◆ **Task objective**
Please restate, word for word, the lines below that begin at the one with "I50→H laid onto" and end at the one with "Binder L58→F in". Leave out all other lines.

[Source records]

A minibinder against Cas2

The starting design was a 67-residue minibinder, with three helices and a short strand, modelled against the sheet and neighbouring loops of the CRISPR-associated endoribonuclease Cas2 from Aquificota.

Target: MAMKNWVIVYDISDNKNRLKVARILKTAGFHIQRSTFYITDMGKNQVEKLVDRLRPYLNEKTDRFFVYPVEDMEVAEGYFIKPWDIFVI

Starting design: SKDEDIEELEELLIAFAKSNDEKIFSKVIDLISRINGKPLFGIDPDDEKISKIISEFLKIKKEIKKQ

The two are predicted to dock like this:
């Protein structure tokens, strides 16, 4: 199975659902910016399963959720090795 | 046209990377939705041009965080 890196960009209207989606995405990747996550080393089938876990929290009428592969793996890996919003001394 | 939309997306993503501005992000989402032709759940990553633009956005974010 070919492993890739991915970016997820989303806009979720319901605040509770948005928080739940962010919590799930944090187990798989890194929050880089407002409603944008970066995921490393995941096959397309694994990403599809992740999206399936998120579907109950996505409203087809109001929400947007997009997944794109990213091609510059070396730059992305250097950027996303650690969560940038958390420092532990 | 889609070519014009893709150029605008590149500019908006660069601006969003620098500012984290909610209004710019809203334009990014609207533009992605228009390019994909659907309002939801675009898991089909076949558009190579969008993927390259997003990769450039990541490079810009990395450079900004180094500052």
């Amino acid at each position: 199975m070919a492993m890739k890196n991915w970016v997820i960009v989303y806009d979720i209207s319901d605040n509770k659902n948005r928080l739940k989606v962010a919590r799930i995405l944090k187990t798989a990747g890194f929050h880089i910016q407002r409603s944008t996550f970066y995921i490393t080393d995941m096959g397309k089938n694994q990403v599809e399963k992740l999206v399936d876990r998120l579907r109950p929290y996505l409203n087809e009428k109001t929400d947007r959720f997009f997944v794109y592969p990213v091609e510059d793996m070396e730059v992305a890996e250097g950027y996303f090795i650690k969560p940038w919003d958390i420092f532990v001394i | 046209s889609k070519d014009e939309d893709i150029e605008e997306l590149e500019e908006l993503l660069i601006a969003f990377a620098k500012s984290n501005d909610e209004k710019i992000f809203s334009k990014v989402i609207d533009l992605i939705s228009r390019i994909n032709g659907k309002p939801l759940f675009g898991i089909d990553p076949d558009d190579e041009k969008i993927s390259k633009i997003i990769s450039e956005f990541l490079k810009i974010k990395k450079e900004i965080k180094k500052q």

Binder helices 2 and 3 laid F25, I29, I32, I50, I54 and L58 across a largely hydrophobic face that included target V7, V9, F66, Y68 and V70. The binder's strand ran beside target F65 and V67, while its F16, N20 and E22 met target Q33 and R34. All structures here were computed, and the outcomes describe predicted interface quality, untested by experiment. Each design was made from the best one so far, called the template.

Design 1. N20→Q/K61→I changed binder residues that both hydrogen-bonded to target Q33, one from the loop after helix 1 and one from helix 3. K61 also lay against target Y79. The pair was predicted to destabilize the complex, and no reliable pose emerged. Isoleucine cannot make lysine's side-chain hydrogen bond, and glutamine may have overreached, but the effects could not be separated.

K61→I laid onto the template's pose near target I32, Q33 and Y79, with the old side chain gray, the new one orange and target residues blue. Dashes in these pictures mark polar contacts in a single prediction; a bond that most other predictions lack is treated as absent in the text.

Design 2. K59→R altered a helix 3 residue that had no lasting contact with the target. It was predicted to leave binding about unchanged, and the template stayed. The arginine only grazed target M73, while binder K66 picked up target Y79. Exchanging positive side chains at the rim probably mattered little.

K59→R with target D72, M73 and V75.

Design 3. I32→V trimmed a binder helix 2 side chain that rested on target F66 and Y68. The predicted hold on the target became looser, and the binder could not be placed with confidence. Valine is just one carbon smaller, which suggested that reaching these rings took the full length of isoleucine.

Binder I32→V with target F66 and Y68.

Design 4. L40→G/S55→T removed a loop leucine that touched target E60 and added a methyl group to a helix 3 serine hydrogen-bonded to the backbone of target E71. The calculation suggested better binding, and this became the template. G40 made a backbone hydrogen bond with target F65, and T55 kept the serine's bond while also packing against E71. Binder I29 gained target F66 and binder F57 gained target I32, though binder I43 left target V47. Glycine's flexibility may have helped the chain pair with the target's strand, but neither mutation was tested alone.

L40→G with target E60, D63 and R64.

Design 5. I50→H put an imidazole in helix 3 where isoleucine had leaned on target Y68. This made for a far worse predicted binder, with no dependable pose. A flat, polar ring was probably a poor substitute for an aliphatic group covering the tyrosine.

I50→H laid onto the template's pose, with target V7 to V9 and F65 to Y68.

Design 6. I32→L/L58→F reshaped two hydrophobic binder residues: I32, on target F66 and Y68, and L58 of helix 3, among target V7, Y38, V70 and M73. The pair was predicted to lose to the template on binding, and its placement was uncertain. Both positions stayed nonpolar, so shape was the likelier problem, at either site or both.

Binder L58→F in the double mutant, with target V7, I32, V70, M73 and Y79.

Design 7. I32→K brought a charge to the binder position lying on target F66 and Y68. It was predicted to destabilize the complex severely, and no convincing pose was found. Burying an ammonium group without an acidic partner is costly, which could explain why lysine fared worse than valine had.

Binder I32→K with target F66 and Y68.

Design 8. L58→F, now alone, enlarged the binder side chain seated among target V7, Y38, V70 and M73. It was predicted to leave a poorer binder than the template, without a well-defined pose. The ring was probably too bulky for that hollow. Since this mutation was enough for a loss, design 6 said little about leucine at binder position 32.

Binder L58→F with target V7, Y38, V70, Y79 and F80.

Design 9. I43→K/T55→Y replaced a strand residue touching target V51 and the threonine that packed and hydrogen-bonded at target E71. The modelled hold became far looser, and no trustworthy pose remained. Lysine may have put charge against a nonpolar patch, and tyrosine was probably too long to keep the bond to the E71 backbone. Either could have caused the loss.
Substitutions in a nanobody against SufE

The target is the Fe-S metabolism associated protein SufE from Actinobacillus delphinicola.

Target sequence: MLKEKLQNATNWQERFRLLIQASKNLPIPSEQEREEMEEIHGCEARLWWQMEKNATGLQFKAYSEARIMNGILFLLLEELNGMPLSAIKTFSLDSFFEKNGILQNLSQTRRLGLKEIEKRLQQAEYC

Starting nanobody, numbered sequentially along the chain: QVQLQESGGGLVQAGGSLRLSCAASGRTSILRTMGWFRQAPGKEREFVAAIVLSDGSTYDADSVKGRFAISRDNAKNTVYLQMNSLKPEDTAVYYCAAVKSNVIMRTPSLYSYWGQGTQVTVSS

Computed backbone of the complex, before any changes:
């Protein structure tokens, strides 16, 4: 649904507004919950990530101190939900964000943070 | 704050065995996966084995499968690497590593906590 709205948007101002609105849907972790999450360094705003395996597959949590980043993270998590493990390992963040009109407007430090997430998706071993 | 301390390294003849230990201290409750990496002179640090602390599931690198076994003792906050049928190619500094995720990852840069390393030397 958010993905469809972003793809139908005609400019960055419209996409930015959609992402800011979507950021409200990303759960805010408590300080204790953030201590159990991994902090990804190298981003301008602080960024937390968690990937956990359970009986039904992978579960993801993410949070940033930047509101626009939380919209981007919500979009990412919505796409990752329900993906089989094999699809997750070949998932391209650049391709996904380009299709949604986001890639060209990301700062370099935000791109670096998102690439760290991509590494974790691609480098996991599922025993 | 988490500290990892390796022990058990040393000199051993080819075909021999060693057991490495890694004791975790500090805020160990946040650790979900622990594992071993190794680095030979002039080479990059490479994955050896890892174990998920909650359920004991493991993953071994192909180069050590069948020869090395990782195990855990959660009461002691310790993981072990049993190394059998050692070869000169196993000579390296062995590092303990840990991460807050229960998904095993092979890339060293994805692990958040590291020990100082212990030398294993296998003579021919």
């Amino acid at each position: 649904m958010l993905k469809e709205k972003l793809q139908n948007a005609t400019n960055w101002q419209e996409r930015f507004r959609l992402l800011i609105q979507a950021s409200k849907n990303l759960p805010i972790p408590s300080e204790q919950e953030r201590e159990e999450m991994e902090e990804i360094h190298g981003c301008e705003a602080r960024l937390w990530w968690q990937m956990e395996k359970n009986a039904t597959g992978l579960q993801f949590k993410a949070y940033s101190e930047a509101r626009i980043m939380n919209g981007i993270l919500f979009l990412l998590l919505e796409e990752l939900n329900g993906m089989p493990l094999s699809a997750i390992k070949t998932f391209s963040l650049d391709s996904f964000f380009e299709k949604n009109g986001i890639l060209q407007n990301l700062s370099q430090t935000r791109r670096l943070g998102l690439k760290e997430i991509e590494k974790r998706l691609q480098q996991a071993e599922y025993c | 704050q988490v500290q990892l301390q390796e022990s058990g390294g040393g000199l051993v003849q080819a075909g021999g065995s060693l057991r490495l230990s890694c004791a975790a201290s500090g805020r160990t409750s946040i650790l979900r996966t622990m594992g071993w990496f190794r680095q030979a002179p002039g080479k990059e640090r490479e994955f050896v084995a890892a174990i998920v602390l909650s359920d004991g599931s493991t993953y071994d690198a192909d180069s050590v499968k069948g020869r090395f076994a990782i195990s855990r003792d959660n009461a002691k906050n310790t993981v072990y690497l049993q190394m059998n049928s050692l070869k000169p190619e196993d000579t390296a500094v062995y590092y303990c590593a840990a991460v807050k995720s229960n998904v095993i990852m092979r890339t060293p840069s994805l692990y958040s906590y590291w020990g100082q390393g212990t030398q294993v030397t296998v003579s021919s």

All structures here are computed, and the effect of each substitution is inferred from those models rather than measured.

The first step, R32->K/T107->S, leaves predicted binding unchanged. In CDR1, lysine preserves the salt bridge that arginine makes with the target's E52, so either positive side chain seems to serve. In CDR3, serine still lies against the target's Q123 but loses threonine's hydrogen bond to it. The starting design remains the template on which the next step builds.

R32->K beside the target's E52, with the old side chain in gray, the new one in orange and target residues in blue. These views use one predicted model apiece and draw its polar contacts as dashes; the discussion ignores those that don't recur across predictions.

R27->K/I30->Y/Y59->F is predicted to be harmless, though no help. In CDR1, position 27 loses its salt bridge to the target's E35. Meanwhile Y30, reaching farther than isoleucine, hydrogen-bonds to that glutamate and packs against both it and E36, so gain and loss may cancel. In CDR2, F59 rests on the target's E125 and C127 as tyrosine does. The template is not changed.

◆ **Result**
I50→H laid onto the template's pose, with target V7 to V9 and F65 to Y68.

Design 6. I32→L/L58→F reshaped two hydrophobic binder residues: I32, on target F66 and Y68, and L58 of helix 3, among target V7, Y38, V70 and M73. The pair was predicted to lose to the template on binding, and its placement was uncertain. Both positions stayed nonpolar, so shape was the likelier problem, at either site or both.

Binder L58→F in the double mutant, with target V7, I32, V70, M73 and Y79.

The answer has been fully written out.